"Бродский. Ниоткуда" в Большом театре кукол

Автор фото: Большой театр кукол

 

Большой театр кукол (БТК) завершил (завершил ли?) камерную по форме, но крупную по дерзостному замаху поэтическую трилогию премьерой спектакля "Бродский. Ниоткуда". Ряд освоенных театром поэтов-песенников — Башлачев, Высоцкий — замкнул музыкальнейший поэт, распевать стихи которого до сих пор не очень принято. Оно и понятно — какие такие мелодии в силах сдержать и приумножить напор "Большой элегии Джону Донну", "Письма генералу Z.", "Ниоткуда с любовью…" или "Песен счастливой зимы"?
В авторской инсценировке "Бродский.
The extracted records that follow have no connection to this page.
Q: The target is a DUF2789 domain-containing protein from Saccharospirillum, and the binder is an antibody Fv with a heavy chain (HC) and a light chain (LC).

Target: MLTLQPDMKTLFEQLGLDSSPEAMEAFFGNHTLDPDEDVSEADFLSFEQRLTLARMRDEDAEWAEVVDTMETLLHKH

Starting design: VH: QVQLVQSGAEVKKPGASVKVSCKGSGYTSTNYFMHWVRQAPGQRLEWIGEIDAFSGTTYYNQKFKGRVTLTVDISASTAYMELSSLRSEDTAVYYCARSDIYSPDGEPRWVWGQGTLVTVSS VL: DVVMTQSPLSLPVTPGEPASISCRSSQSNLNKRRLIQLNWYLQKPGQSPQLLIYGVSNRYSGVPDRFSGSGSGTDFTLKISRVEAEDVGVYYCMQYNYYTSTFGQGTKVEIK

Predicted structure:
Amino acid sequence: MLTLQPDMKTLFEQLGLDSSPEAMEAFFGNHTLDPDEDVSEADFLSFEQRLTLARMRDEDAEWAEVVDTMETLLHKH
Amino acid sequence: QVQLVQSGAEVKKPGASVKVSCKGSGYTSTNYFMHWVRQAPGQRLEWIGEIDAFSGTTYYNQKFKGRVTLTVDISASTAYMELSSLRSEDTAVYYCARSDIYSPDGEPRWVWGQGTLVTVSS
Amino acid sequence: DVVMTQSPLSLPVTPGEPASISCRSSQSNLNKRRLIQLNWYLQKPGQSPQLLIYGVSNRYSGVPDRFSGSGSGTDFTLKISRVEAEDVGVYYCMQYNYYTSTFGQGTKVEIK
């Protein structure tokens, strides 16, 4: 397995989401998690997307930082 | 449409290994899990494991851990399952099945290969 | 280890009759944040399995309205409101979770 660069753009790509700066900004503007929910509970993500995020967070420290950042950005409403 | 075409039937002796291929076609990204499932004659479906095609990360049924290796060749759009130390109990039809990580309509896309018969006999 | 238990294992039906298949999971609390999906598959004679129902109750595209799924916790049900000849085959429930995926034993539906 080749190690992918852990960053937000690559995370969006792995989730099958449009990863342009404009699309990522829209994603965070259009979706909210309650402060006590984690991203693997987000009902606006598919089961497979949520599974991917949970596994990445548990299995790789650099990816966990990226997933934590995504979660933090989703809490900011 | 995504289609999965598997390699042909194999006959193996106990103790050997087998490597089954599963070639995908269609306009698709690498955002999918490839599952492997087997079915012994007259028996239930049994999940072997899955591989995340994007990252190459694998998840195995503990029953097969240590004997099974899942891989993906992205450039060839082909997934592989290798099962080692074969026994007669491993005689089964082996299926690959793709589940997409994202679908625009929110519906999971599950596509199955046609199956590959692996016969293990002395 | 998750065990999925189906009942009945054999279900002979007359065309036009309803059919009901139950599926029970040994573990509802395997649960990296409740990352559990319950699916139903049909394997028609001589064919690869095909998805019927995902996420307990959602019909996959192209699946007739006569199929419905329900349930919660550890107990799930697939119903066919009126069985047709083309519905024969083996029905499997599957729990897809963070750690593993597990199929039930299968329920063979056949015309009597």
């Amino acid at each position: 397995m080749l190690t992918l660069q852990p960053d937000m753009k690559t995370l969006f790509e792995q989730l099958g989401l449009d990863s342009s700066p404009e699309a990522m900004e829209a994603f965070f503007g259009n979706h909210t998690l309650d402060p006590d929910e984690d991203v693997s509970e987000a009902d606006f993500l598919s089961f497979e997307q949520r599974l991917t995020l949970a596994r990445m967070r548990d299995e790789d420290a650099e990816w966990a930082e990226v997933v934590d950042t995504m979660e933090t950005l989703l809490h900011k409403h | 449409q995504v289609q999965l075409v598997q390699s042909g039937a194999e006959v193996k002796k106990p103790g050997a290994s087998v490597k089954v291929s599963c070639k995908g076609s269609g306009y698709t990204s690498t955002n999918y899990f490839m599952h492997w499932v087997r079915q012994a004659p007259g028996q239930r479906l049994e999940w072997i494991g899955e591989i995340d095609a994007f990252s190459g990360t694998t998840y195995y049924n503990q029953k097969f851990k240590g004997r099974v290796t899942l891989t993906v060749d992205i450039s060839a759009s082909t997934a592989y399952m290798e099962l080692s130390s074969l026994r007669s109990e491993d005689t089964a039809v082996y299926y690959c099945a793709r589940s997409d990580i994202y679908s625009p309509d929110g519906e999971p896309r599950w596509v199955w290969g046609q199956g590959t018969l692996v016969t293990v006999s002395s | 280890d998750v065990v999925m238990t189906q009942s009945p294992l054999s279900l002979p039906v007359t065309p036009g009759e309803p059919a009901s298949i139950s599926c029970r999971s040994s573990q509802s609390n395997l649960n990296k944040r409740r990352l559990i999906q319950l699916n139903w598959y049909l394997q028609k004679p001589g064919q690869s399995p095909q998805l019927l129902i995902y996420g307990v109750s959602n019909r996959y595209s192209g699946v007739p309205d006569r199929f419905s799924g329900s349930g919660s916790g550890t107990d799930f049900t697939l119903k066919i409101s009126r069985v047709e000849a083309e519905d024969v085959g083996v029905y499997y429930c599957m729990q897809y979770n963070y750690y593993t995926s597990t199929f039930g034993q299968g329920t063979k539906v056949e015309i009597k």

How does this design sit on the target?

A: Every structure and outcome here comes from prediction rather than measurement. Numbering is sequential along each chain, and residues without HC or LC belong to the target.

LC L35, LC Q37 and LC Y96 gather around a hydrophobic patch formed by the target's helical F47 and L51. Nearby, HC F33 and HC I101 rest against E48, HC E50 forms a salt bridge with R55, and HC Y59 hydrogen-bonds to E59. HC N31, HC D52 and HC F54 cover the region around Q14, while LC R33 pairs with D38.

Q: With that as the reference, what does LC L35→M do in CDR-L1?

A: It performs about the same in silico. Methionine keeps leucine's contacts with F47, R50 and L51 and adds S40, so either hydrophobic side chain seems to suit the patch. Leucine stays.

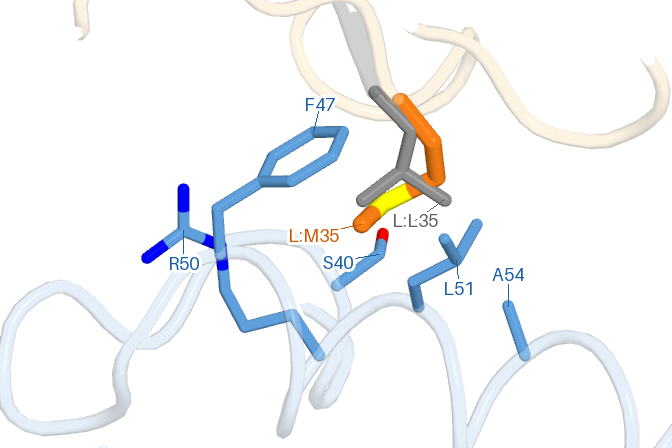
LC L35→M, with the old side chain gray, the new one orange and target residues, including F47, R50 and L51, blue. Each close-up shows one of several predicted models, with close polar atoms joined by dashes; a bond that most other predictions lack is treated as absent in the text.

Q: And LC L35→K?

Ниоткуда" молодые кудашовцы (скопом принятые в БТК бывшие студенты курса Руслана Кудашова) прикладывают канонические строфы то к джазовым шлягерам, то к минималистичным полотнам в духе "новой простоты", которую равно проклинают и превозносят нынешние академические композиторы. Выплясывают частушки под балалайку. Вытанцовывают арии Генделя и хоральные прелюдии Баха. Поют романсы и даже фольклорные колыбельные. Главных и второстепенных героев в спектакле нет: каждый представляет на суд публики собственный алхимический опыт по превращению стиха в песню и далее в сценический этюд. Номерная структура напоминает классический жанр оратории, в котором хор важнее солистов, лирические отступления подавляют всем известный сюжет (обычно библейский, а в данном случае биографический), при этом выражение коллективных эмоций затмевает личные страсти исполнителей.
Зрители, хоть и отделенные от артистов каналом с холодной водой, дном которому служит старинная пожелтевшая карта, могут дотянуться до них рукой: сцена-то малая, а на спектакле кажется и вовсе крошечной. Однако прикоснуться к действующим лицам не получится. Над каналом возведены ажурные мосты, но пересечь их не дано никому. Даже прямая декламация в зал наталкивается на "четвертую стену", столь неожиданную в камерном пространстве БТК. Харон с веслом или арестант с подбитым глазом, нерешительный самоубийца или пара вечно влюбленных, пронзенных стрелой Амура как орудием пытки, предпочитают плескаться в метафорическом Стиксе, куда, как в реальную грязную речку, летят свечи, черновики, бинты, шприцы, бутылки и прочий реквизит. Мокрые ботинки, тоги и штаны актеров вызывают искреннее к ним сочувствие, вот только их лирическим героям (точнее, одному Герою) сочувствовать сполна никак не удается.
Почему? Вроде все здесь как положено в лучших домах. Остроумных, иногда и парадоксальных пластических решений предостаточно. Себя актеры не берегут — о стены бьются, в воде тонут, в огне почти горят (спички жгут, не жалея пальцев). Эпизоды бешеной активности контрастируют с длинными периодами статики, как в хорошей партитуре. Липового надрыва или, напротив, неуместной игривости ни капли. А стихотворная вязь Бродского как возникает ниоткуда, так и уходит в никуда, не задевая за живое и не сливаясь в единое целое с действующими лицами, их исполнителями и нами — зрителями.
И если первый, двухчасовой акт прячет разобщенность текста с действием, а артистов с публикой за слитностью формы, которая в соответствии с законами драматургической природы медленно начинается, бурно развивается и старательно заканчивается (отъездом Бродского за границу и несколькими отчетливо финальными номерами), то второй акт беспомощно раскрывает все карты. Это не более чем набор этюдов. Фрагменты и наброски, которые не вошли в основной материал, но не сыграть на публике жалко. Задумывалось второе действие, конечно, не для того — поэт в изгнании должен и высказаться, и, простите, умереть. Но прошел третий час спектакля так, словно взялся ниоткуда. И ни за чем.